Semua ini merupakan keseimbangan bagi
relasi antara perempuan dan laki-laki dirumah tangga. Karena ketika tugas-tugas
domestik dilakukan secara bersama-sama, maka akan terasa ringan. Jika pun
perempuan atau istri beraktifitas diluar rumah juga tidak akan memiliki beban
lebih, karena semua beban domestik menjadi tugas bersama.
·
Menjadi pemimpin untuk komunitasnya
Kepemimpinan
perempuan menjadi problema tersendiri ditengah-tengah masyarakat kita. Dimana
pemimpin perempuan dipandang sebagai suatu yang salah menurut agama dan sesuatu
yang dilarang. Sehingga kesempatan bagi perempuan untuk mededikasikan dirinya
pun sangat sempit.
Setiap
individu adalah pemimpin, minimal pemimpin untuk dirinya sendiri. Perempuan
hari ini juga bisa menjadi pemimpin, minimal untuk komunitasnya. Kita bisa
lihat begitu banyak hari ini lahir organisasi-organisasi yang memberi label
dengan “perempuan”. Ini membuktikan bahwa perempuan memiliki kapasitas untuk
menjadi seorang pemimpin.
Dengan
lahir nya oraganisasi perempuan tersebut, perempuan semakin berkembang dan
melahirkan karya-karya nyata. Kita tidak bisa pungkiri bahwa Mega Wati Soekarno
Putri, merupakan perempuan yang berhasil mendedikasikan dirinya sebagai
pemimpin dinegeri ini. Risma sebagai Walikota Surabaya juga berhasil menjadi
pemimpin di wilayahnya. Semua itu kembali pada kesempatan dan kepercayaan
laki-laki bahwa perempuan juga bisa memimpin.
Menurut
Prof. DR. Musdah Mulia, konteks surat An-nisa yang mengatakan laki-laki adalah
pemimpin bagi perempuan itu berlaku dalam rumah tangga. Kalau lah laki-laki
harus menjadi pemimpin disemua lini, mengapa Aisyah istri Rasulullah pernah
memimpin perang? Semuanya kembali kepada kita, dan kembali kepada kapasitas
kita sebagai perempuan.
·
Agen of change di tengah masyarakat
Perempuan
juga merupakan agen perubahan ditengah masyarakat. Karena perempuan juga
berperan dalam proses perubahan sosial yang terjadi didalam masyarakat. Hari
ini banyak penggiat masayrakat berasal dari perempuan. Ekonomi kreatif pun
banyak bermunculan dari perempuan.
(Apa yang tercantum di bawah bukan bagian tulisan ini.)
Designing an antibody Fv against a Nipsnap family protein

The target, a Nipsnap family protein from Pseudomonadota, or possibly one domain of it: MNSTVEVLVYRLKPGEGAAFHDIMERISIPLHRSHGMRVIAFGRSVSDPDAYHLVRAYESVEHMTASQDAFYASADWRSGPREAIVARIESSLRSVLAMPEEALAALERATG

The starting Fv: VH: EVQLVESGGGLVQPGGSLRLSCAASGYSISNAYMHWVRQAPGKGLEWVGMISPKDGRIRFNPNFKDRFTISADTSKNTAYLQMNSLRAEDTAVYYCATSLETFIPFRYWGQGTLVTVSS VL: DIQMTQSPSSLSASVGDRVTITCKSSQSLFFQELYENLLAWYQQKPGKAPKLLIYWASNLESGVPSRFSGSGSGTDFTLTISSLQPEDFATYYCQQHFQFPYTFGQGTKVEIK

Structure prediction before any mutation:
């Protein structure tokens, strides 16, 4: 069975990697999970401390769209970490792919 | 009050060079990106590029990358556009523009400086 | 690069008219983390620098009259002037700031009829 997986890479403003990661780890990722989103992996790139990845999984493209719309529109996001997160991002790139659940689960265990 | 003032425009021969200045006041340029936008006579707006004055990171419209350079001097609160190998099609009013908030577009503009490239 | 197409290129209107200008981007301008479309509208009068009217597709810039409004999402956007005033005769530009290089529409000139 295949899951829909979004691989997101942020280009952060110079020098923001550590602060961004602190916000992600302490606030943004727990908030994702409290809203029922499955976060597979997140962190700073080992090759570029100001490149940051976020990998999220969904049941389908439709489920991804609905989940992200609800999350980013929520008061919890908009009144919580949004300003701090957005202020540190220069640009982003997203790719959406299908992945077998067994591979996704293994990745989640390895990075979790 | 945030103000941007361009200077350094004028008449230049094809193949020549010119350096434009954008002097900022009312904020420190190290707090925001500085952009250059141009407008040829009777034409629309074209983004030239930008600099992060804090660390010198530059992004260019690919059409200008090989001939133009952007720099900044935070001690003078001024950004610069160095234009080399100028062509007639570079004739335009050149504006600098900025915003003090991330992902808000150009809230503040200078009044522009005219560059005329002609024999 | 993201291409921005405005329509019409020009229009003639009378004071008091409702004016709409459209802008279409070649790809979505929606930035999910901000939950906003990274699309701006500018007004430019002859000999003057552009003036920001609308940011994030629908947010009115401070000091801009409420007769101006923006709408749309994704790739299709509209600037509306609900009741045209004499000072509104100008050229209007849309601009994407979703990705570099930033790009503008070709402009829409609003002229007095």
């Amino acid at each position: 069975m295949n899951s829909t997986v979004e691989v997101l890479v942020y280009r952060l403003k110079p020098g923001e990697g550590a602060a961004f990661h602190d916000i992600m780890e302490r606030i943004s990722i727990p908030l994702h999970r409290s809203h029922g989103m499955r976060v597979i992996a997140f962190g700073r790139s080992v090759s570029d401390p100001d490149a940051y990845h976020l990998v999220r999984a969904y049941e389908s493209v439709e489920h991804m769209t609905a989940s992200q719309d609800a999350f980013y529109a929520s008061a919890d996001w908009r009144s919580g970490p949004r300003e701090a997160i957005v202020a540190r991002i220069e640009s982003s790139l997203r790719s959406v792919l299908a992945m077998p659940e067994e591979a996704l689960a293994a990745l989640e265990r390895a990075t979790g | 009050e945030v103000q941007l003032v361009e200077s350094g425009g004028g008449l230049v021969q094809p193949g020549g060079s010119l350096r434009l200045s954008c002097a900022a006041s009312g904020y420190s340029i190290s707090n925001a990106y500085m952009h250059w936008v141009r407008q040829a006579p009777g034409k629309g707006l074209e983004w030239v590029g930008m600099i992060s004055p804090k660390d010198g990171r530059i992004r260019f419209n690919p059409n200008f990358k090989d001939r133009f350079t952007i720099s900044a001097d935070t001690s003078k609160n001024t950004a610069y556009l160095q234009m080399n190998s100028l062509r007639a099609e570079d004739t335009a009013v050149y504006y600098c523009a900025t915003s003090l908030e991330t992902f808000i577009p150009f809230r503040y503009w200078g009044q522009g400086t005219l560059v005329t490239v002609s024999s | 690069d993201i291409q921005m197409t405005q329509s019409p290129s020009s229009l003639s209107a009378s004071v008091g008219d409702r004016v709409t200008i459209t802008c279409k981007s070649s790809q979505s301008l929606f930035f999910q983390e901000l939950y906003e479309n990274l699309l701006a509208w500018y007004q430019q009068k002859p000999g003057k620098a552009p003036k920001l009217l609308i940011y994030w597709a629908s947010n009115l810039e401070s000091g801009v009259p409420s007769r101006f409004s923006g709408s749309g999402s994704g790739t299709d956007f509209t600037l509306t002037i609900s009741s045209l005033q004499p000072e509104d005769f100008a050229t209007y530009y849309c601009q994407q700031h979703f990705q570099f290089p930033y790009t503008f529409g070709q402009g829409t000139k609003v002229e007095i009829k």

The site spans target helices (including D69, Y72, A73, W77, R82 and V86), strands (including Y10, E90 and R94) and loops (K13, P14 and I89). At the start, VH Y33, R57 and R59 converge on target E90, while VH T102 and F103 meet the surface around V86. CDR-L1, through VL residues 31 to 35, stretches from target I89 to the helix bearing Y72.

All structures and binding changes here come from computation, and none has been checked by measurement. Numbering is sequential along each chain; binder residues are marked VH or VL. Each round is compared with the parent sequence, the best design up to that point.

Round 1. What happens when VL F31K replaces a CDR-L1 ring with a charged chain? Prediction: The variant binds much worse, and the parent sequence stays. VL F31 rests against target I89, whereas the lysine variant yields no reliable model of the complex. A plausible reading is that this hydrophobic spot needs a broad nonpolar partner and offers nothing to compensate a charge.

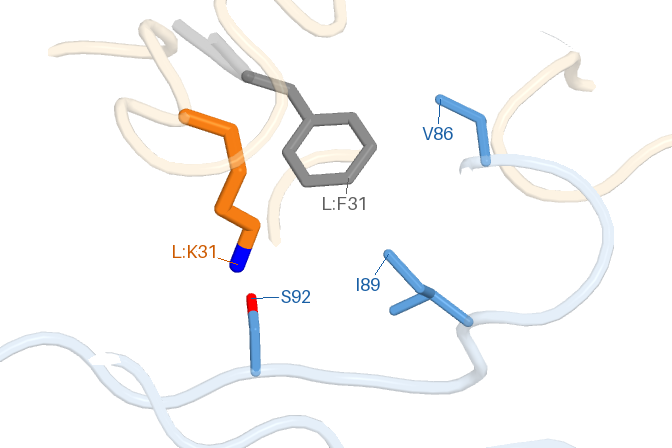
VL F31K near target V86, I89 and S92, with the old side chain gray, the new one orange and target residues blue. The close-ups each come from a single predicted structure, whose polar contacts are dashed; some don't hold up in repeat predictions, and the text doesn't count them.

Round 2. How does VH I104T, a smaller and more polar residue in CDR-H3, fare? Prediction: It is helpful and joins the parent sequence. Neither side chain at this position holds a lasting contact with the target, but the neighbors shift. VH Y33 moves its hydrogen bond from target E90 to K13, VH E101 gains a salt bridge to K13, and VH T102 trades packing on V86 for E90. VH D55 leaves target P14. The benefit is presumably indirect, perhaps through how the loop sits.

Dimana aktifitas tersbeut mampu meningkatkan
semangat hidup perempuan dan menjadi orang yang berperan melakukan perubahan
bagi dirinya dan komunitas di mamsayrakatnya.
Pada
Majalah Kartini edisi bulan Agustus, salah satu artikel nya memberikan
apresiasi kepada 3 orang perempuan pejuang Hak Perempuan Adat di pertemuan PBB.
Artinya perempuan menjadi pionir ditengah-tengah arus globalisasi. Perempuan
berperan besar dalam menyikapi isu-isu global.
Referensi :
Qazan, shalah. 2001. Membangun gerakan
menuju pembebasan perempuan. Karangasem: Era Intermedia
Astuti, widi. 2013. Perempuan pejuang.